(Items from a data source)

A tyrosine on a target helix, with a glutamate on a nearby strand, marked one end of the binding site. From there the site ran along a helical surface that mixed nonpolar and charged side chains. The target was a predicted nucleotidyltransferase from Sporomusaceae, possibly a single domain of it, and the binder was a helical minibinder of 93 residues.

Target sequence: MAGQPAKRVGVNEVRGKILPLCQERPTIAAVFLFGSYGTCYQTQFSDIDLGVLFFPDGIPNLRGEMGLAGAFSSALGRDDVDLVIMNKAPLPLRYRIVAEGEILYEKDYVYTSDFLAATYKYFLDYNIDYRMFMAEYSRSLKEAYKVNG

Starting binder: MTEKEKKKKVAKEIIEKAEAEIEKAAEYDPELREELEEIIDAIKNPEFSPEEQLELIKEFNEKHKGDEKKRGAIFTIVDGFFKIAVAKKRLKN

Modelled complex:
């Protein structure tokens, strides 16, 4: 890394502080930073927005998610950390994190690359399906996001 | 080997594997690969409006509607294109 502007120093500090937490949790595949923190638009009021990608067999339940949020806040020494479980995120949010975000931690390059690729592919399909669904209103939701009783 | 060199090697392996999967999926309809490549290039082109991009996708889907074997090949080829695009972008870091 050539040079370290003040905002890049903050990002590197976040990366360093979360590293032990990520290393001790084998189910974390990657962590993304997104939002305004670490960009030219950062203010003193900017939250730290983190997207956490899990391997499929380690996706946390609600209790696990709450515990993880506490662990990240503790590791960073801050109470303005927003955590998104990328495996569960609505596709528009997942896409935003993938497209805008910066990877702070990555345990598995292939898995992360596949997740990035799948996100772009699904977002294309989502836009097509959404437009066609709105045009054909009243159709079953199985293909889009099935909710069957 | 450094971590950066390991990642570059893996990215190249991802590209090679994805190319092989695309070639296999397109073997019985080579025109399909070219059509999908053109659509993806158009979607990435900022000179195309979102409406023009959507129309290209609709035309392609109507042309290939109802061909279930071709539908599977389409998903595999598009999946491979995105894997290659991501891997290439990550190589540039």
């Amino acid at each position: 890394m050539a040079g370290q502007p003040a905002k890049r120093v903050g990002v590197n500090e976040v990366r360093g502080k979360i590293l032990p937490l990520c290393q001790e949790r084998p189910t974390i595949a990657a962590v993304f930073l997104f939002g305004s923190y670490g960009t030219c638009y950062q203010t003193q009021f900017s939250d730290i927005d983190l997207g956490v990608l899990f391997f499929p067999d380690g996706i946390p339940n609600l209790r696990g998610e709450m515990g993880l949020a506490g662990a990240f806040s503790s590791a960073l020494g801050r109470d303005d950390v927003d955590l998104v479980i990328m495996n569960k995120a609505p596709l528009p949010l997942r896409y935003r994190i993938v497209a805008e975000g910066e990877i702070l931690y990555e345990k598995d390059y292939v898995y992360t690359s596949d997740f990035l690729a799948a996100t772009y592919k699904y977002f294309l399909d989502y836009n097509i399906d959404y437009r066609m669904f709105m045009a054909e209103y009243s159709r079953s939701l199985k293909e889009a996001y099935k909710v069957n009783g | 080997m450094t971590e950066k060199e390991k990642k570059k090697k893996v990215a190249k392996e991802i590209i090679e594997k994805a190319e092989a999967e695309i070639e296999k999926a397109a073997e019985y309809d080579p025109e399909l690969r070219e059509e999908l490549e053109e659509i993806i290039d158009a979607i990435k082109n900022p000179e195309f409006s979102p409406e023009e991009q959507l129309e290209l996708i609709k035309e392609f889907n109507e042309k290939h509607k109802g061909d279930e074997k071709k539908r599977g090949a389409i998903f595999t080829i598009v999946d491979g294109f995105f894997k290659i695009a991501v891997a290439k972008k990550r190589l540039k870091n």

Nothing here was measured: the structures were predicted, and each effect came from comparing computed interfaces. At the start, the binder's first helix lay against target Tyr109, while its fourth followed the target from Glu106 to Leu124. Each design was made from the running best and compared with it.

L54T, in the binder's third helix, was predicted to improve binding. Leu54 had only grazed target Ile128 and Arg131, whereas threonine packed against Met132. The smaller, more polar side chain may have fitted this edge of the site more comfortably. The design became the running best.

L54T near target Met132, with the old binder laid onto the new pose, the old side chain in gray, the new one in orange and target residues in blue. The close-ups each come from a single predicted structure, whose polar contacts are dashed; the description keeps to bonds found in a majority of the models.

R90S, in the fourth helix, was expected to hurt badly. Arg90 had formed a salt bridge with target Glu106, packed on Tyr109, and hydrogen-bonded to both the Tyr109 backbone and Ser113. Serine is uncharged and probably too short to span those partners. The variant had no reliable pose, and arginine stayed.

# TASK DIRECTIONS
Output the records exactly, so that each line matches what was given.

# EXERCISE OUTPUT
A tyrosine on a target helix, with a glutamate on a nearby strand, marked one end of the binding site. From there the site ran along a helical surface that mixed nonpolar and charged side chains. The target was a predicted nucleotidyltransferase from Sporomusaceae, possibly a single domain of it, and the binder was a helical minibinder of 93 residues.

Target sequence: MAGQPAKRVGVNEVRGKILPLCQERPTIAAVFLFGSYGTCYQTQFSDIDLGVLFFPDGIPNLRGEMGLAGAFSSALGRDDVDLVIMNKAPLPLRYRIVAEGEILYEKDYVYTSDFLAATYKYFLDYNIDYRMFMAEYSRSLKEAYKVNG

Starting binder: MTEKEKKKKVAKEIIEKAEAEIEKAAEYDPELREELEEIIDAIKNPEFSPEEQLELIKEFNEKHKGDEKKRGAIFTIVDGFFKIAVAKKRLKN

Modelled complex:
């Protein structure tokens, strides 16, 4: 890394502080930073927005998610950390994190690359399906996001 | 080997594997690969409006509607294109 502007120093500090937490949790595949923190638009009021990608067999339940949020806040020494479980995120949010975000931690390059690729592919399909669904209103939701009783 | 060199090697392996999967999926309809490549290039082109991009996708889907074997090949080829695009972008870091 050539040079370290003040905002890049903050990002590197976040990366360093979360590293032990990520290393001790084998189910974390990657962590993304997104939002305004670490960009030219950062203010003193900017939250730290983190997207956490899990391997499929380690996706946390609600209790696990709450515990993880506490662990990240503790590791960073801050109470303005927003955590998104990328495996569960609505596709528009997942896409935003993938497209805008910066990877702070990555345990598995292939898995992360596949997740990035799948996100772009699904977002294309989502836009097509959404437009066609709105045009054909009243159709079953199985293909889009099935909710069957 | 450094971590950066390991990642570059893996990215190249991802590209090679994805190319092989695309070639296999397109073997019985080579025109399909070219059509999908053109659509993806158009979607990435900022000179195309979102409406023009959507129309290209609709035309392609109507042309290939109802061909279930071709539908599977389409998903595999598009999946491979995105894997290659991501891997290439990550190589540039």
């Amino acid at each position: 890394m050539a040079g370290q502007p003040a905002k890049r120093v903050g990002v590197n500090e976040v990366r360093g502080k979360i590293l032990p937490l990520c290393q001790e949790r084998p189910t974390i595949a990657a962590v993304f930073l997104f939002g305004s923190y670490g960009t030219c638009y950062q203010t003193q009021f900017s939250d730290i927005d983190l997207g956490v990608l899990f391997f499929p067999d380690g996706i946390p339940n609600l209790r696990g998610e709450m515990g993880l949020a506490g662990a990240f806040s503790s590791a960073l020494g801050r109470d303005d950390v927003d955590l998104v479980i990328m495996n569960k995120a609505p596709l528009p949010l997942r896409y935003r994190i993938v497209a805008e975000g910066e990877i702070l931690y990555e345990k598995d390059y292939v898995y992360t690359s596949d997740f990035l690729a799948a996100t772009y592919k699904y977002f294309l399909d989502y836009n097509i399906d959404y437009r066609m669904f709105m045009a054909e209103y009243s159709r079953s939701l199985k293909e889009a996001y099935k909710v069957n009783g | 080997m450094t971590e950066k060199e390991k990642k570059k090697k893996v990215a190249k392996e991802i590209i090679e594997k994805a190319e092989a999967e695309i070639e296999k999926a397109a073997e019985y309809d080579p025109e399909l690969r070219e059509e999908l490549e053109e659509i993806i290039d158009a979607i990435k082109n900022p000179e195309f409006s979102p409406e023009e991009q959507l129309e290209l996708i609709k035309e392609f889907n109507e042309k290939h509607k109802g061909d279930e074997k071709k539908r599977g090949a389409i998903f595999t080829i598009v999946d491979g294109f995105f894997k290659i695009a991501v891997a290439k972008k990550r190589l540039k870091n």

Nothing here was measured: the structures were predicted, and each effect came from comparing computed interfaces. At the start, the binder's first helix lay against target Tyr109, while its fourth followed the target from Glu106 to Leu124. Each design was made from the running best and compared with it.

L54T, in the binder's third helix, was predicted to improve binding. Leu54 had only grazed target Ile128 and Arg131, whereas threonine packed against Met132. The smaller, more polar side chain may have fitted this edge of the site more comfortably. The design became the running best.

L54T near target Met132, with the old binder laid onto the new pose, the old side chain in gray, the new one in orange and target residues in blue. The close-ups each come from a single predicted structure, whose polar contacts are dashed; the description keeps to bonds found in a majority of the models.

R90S, in the fourth helix, was expected to hurt badly. Arg90 had formed a salt bridge with target Glu106, packed on Tyr109, and hydrogen-bonded to both the Tyr109 backbone and Ser113. Serine is uncharged and probably too short to span those partners. The variant had no reliable pose, and arginine stayed.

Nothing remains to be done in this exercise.